## Data records
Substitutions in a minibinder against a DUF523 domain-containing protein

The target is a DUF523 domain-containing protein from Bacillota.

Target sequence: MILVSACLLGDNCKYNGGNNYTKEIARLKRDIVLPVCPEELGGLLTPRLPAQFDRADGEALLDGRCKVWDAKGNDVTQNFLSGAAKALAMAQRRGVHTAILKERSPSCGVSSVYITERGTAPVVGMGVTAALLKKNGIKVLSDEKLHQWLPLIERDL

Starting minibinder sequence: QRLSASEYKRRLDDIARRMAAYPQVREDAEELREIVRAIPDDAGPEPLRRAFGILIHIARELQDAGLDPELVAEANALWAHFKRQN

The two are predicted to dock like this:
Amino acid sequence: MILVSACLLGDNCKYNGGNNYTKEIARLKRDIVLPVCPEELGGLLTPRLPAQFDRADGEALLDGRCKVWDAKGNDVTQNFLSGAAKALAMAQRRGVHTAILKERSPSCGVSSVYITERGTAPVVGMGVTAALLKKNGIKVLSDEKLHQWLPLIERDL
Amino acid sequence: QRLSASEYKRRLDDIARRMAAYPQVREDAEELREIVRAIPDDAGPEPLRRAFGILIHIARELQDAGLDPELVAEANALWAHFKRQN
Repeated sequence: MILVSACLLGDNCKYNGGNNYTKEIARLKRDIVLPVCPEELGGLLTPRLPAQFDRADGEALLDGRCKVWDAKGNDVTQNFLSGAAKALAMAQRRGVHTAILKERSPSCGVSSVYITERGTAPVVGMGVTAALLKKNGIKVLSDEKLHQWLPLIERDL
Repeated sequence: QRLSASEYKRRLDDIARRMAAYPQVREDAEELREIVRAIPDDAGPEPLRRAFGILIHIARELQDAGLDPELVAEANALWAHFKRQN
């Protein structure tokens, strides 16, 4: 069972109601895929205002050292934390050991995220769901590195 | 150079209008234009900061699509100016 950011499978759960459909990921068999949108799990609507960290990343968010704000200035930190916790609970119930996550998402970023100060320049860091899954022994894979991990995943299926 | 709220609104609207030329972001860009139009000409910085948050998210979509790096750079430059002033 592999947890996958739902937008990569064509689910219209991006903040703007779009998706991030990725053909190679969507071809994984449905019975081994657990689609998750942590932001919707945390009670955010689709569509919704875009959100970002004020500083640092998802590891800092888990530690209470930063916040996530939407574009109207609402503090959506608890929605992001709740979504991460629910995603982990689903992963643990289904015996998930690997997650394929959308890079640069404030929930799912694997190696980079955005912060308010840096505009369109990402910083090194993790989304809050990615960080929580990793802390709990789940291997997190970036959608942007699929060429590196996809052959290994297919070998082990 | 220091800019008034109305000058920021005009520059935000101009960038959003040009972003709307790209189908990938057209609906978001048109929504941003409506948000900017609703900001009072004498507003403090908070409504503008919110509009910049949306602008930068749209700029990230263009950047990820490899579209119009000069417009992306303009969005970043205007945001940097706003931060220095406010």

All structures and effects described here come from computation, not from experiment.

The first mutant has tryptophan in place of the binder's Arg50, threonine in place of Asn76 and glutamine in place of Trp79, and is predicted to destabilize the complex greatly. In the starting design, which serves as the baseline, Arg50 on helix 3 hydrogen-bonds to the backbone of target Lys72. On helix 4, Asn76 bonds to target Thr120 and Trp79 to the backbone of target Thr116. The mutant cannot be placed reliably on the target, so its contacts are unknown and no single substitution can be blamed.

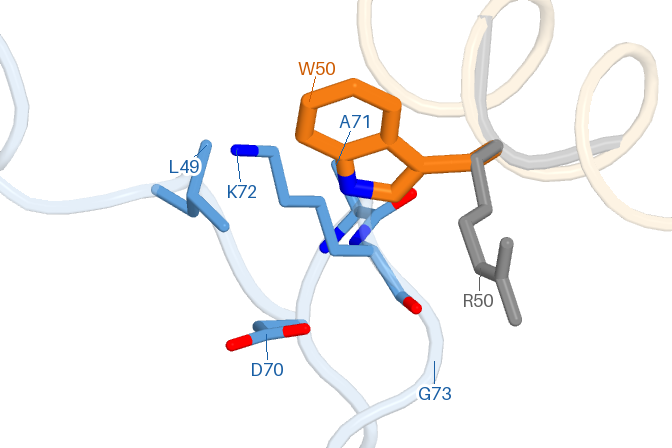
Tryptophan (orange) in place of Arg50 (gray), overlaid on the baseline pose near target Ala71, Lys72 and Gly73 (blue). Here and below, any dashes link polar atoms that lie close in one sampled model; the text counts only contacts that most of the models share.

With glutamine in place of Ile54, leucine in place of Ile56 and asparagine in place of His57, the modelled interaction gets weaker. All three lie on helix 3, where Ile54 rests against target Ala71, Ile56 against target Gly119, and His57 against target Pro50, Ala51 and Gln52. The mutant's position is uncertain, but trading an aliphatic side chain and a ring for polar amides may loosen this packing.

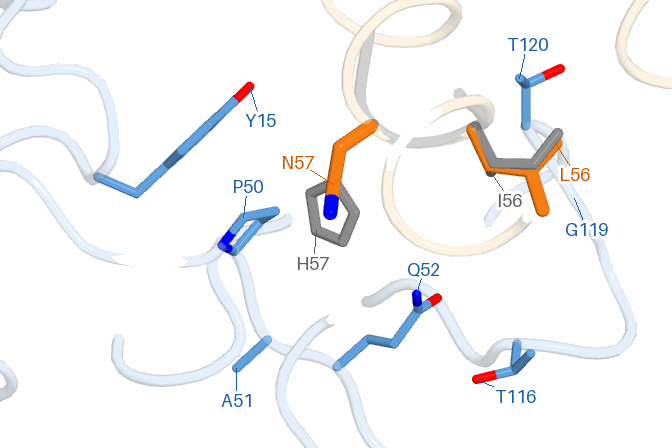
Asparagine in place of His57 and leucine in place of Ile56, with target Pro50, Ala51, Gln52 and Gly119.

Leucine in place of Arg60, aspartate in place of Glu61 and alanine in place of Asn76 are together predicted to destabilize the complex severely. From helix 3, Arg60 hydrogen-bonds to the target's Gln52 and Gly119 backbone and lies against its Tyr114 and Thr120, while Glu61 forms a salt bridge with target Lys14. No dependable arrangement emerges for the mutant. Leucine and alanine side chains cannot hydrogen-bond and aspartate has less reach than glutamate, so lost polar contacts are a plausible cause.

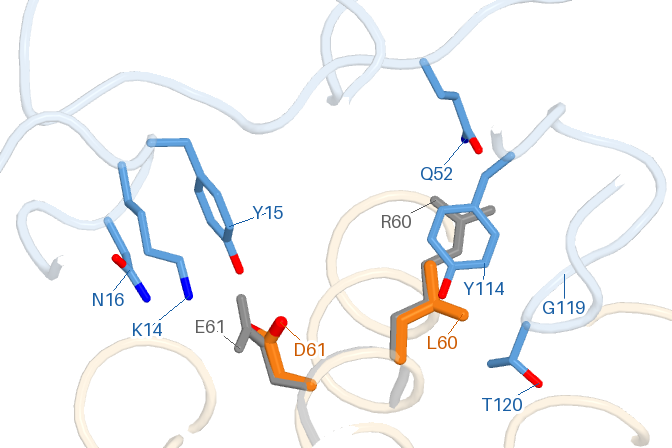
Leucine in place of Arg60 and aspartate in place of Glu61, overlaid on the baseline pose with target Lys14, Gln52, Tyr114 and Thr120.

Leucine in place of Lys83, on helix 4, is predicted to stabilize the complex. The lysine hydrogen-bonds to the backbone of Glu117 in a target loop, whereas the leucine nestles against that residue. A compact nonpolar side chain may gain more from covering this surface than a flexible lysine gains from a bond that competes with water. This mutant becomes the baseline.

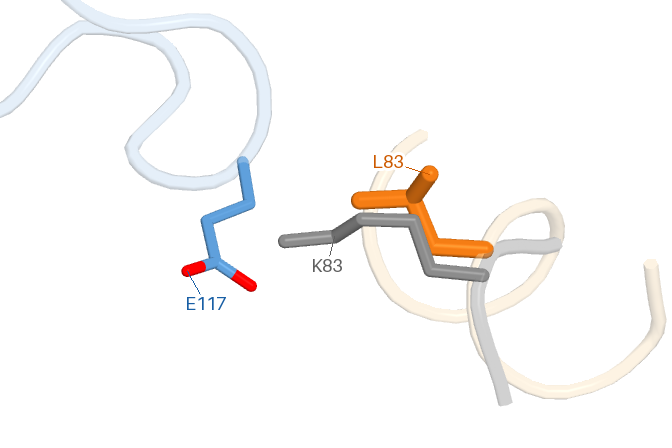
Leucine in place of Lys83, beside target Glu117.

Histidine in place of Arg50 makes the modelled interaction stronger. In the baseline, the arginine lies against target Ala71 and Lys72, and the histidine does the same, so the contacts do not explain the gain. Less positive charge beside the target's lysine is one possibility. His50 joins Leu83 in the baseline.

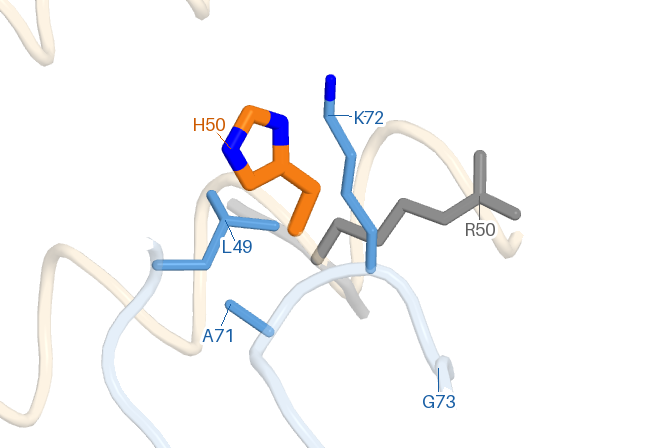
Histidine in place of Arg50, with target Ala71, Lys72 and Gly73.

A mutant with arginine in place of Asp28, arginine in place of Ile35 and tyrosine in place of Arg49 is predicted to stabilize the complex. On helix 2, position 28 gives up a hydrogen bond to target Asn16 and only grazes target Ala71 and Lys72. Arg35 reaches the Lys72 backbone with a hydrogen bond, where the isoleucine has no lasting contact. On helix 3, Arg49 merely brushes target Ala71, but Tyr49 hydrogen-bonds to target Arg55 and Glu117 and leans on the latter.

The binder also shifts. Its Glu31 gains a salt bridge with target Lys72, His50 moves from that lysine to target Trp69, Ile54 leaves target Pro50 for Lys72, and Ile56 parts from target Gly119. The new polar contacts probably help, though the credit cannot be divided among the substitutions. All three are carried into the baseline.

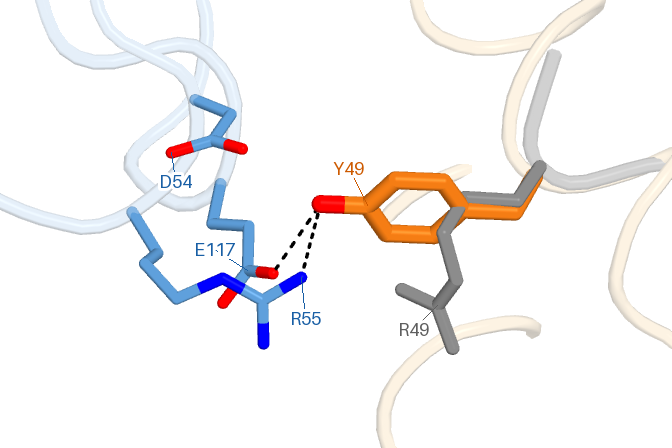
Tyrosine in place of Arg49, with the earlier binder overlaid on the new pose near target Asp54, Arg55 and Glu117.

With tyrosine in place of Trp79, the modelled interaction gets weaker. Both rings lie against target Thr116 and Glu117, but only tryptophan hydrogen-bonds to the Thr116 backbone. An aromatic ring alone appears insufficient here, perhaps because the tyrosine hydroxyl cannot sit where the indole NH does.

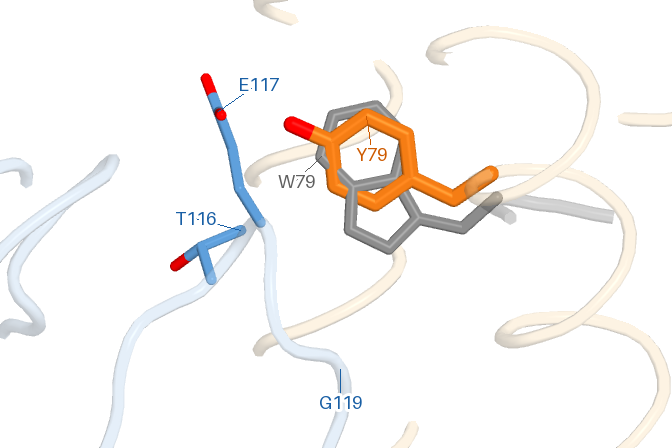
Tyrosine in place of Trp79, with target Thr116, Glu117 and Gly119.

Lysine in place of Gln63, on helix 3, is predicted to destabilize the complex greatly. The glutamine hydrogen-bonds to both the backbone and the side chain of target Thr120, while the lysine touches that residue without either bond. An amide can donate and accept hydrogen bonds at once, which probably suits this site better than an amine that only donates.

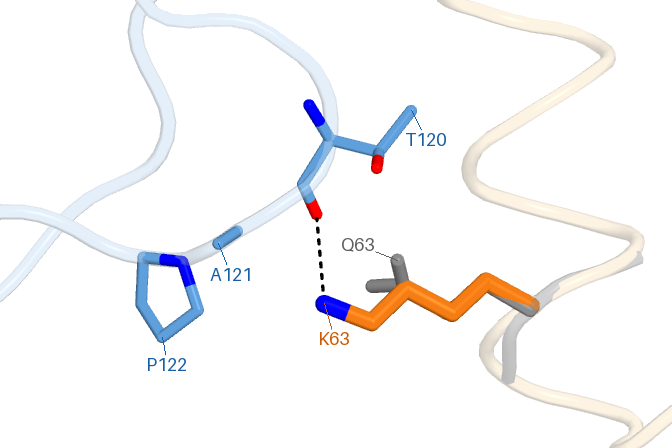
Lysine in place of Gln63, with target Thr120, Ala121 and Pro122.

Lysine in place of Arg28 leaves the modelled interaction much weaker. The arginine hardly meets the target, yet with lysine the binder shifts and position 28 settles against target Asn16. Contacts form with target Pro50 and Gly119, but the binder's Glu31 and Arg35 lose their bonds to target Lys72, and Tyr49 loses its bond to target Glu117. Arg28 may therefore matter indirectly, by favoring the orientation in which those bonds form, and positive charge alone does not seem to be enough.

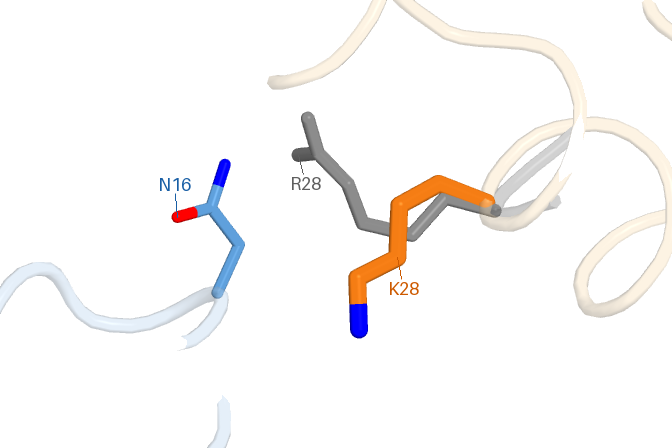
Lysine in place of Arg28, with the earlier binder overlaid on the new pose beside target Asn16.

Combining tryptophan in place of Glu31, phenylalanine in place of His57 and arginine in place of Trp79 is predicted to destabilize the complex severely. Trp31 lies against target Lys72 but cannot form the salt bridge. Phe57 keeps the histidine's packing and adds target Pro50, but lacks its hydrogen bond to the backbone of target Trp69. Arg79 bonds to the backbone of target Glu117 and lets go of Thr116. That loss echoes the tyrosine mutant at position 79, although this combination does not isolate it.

## ABOUT THIS EXERCISE
Copy word for word the lines of the records above from the one with "Asparagine in place of His57 and" up to and including the one with "Leucine in place of Arg60 and". Skip the pictures.

## ANSWER TO THE PROBLEM
Asparagine in place of His57 and leucine in place of Ile56, with target Pro50, Ala51, Gln52 and Gly119.

Leucine in place of Arg60, aspartate in place of Glu61 and alanine in place of Asn76 are together predicted to destabilize the complex severely. From helix 3, Arg60 hydrogen-bonds to the target's Gln52 and Gly119 backbone and lies against its Tyr114 and Thr120, while Glu61 forms a salt bridge with target Lys14. No dependable arrangement emerges for the mutant. Leucine and alanine side chains cannot hydrogen-bond and aspartate has less reach than glutamate, so lost polar contacts are a plausible cause.

Leucine in place of Arg60 and aspartate in place of Glu61, overlaid on the baseline pose with target Lys14, Gln52, Tyr114 and Thr120.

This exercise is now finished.